Variable | unpenalized LR | L1-penalty, \(t=0.2\) | L1-penalty, \(t=1\) | L1-penalty, \(t=1.5\) | L1-penalty, \(t=2\) | L1-penalty, \(t=3\) | L1-penalty, \(t=10\) |
---|---|---|---|---|---|---|---|

A1 | 0.3326 | 0 | 0.1483 | 0.1977 | 0.2438 | 0.3080 | 0.3326 |

A2 | -0.4192 | 0 | -0.0688 | -0.2106 | -0.2824 | -0.3498 | -0.4192 |

A3 | -0.2171 | 0 | 0 | -0.0230 | -0.1214 | -0.1787 | -0.2171 |

A4 | -0.3306 | 0 | 0 | 0 | -0.0233 | -0.1770 | -0.3306 |

A5 | -0.2510 | 0 | 0 | 0 | -0.0507 | -0.1614 | -0.2510 |

A6 | -0.3295 | -0.0161 | -0.1731 | -0.1721 | -0.1821 | -0.2361 | -0.3295 |

A7 | -0.0947 | 0 | 0 | -0.0436 | -0.0903 | -0.1156 | -0.0947 |

A8 | 0.2347 | 0 | 0.0235 | 0.1388 | 0.1898 | 0.2107 | 0.2347 |

A9 | 0.5066 | 0.1839 | 0.4030 | 0.5087 | 0.5956 | 0.5588 | 0.5066 |

A10 | 0.0389 | 0 | 0 | 0 | -0.0053 | -0.0017 | 0.0389 |

A11 | 0.0179 | 0 | 0 | 0 | 0 | 0 | 0.0179 |

A12 | -1.3145 | 0 | 0 | 0 | 0 | -0.2539 | -1.3145 |

A13 | 1.3909 | 0 | 0 | 0 | 0 | 0.2789 | 1.3909 |

A14 | -0.0351 | 0 | 0.1833 | 0.1965 | 0.1910 | 0.1418 | -0.0351 |

A15 | 0.0468 | 0 | 0 | 0.0088 | 0.0241 | 0.0275 | 0.0468 |

#### Analysis

Note how as we increase \(t\), we arrive at the unpenalized least squares solution. This is because we have given so much *wiggle * room to what the sum of absolute values can be that it is not longer a constraint on the problem. Based on the above results, what can we say about the the coefficients? We can see that there are a handful of variables that are not important in the regression. For example in the \(t=1\) column, because the respective coefficients are zero we see that the average July temperature, percent of pop. > 65yo, percent of non-white families and relative humidity were chosen **not** to be included in the regression, as they likely contribute nothing (more accurately: some other variable explains the response variable, or itself, better. For example, variables A6 and A7 are highly correlated, thus why included both in the regression if having either explains most the the pair's contribution to the death rate). It's useful to really scale back \(t\), which I did by setting \(t = 0.2\), even if it destroys your predictive power, to see what remains. What does remain should therefore be really important: schooling for persons over 22 and percent of non-white families respectively. Can we try to explain why?

### Back to L1 Penalties

The next question is how does one compute the solution to the above L1 penalized optimization problem? There are three main algorithms that achieve this: Least Angle Regression, LASSO, and stage-wise progression. All have there pros and cons, though for first timers I would suggest LARS (a good MATLAB implementation is available online). Secondly, how does one choose a good \(t\)? Cross validation is a good start. There is no hard set rule, as it is a function of the number of variables in your regression.

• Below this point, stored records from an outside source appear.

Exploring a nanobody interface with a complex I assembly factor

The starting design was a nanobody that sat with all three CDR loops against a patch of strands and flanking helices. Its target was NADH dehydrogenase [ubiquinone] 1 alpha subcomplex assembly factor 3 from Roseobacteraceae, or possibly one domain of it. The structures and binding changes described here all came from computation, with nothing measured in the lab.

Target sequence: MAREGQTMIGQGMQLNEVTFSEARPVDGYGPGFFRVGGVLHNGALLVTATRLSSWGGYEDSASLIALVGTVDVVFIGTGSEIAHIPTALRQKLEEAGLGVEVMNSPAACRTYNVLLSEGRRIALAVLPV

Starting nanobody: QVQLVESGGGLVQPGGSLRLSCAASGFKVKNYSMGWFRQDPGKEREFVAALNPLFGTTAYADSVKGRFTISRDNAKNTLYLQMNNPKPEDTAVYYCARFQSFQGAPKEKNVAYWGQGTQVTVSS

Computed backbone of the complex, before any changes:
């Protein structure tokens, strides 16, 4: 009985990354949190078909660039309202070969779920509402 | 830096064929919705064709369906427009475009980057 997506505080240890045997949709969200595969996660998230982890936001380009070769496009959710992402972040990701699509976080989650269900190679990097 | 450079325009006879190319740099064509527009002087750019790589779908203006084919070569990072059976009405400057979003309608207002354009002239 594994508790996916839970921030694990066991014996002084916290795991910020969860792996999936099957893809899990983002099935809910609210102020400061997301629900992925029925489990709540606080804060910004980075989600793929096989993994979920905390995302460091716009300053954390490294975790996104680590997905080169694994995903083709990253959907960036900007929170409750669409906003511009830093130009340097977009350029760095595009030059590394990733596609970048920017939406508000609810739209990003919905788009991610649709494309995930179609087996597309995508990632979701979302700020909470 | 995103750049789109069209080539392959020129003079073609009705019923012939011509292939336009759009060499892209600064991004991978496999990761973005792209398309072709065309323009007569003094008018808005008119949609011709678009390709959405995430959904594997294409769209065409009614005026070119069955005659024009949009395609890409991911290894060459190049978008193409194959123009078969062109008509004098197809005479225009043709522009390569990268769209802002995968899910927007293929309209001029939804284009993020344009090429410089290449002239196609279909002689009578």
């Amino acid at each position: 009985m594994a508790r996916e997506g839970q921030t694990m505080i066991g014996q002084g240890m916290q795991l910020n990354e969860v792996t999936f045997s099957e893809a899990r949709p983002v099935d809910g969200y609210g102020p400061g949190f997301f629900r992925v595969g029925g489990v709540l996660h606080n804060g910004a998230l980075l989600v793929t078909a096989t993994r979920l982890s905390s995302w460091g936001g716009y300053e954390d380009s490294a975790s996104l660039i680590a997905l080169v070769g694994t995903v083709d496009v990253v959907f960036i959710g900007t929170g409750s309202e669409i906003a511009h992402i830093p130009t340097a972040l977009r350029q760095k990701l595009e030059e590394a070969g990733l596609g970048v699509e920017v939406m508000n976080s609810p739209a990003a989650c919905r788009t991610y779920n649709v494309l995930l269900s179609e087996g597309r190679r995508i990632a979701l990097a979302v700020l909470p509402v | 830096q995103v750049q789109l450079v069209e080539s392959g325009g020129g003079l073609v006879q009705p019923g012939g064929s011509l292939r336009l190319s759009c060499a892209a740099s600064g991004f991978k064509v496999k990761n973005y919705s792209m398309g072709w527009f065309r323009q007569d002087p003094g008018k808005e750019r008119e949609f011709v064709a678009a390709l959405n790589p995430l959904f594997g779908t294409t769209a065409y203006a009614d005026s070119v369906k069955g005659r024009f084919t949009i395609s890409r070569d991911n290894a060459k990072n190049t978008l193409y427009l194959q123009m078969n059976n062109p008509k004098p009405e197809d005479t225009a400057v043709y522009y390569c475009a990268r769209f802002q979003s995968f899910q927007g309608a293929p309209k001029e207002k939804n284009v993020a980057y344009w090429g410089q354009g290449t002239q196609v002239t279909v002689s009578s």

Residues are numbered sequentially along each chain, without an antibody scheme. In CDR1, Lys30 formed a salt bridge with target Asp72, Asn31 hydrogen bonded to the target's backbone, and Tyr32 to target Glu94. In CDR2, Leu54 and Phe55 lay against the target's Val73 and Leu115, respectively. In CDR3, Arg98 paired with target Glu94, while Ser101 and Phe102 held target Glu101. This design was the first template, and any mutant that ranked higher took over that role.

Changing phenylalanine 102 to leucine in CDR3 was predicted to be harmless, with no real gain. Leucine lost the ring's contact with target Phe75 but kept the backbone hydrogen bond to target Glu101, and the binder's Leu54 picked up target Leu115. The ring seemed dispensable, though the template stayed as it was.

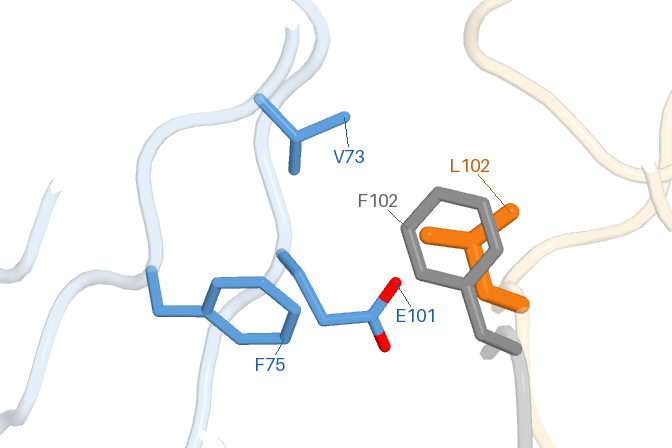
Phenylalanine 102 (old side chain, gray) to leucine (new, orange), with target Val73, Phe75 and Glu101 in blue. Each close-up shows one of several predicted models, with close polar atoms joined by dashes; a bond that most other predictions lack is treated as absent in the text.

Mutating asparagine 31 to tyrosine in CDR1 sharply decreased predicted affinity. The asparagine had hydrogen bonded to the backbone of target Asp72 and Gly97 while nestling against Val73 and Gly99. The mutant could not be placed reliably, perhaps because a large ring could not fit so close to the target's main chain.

We saw previously that by increasing the number of variables in the regression, even if they are independent of the response, we can achieve a high \(R^2\) with linear regression. What happens if we perform the same test with an L1 penalizer? Well I performed the same test (for science!) and the results are charted below.

Fuck yea.

### Conclusion

Often we want our solution to be sparse. Situations may include:

- Suppose you have a basket of financial assets, and you wish to hedge (or replicate) one of them against the others. Normally one might use least-squares to find a really good hedge. But if your basket is large, you will have to trade all of them, even the assets that are highly uncorrelated. This induces more risk and higher transaction costs in practice. Instead, one can use an L1 penalizer with least squares to find the
**appropriate sub-basket**of assets that still gives a really good hedge, and reduces the number of assets to trade.

L1 penalizations are a great way to both better explain your regression results and find important (i.e. abandon non-relevant) features. I have been having a lot of fun playing around with least squares with an L1 penalty. Extensions of this idea to PCA means that we can find a *sparse* solution to that to, something I am very interested in.

### References

- Tibshirani, Robert. "Regression shrinkage and selection via the lasso." Journal of the Royal Statistical Society. Series B (Methodological) (1996): 267-288.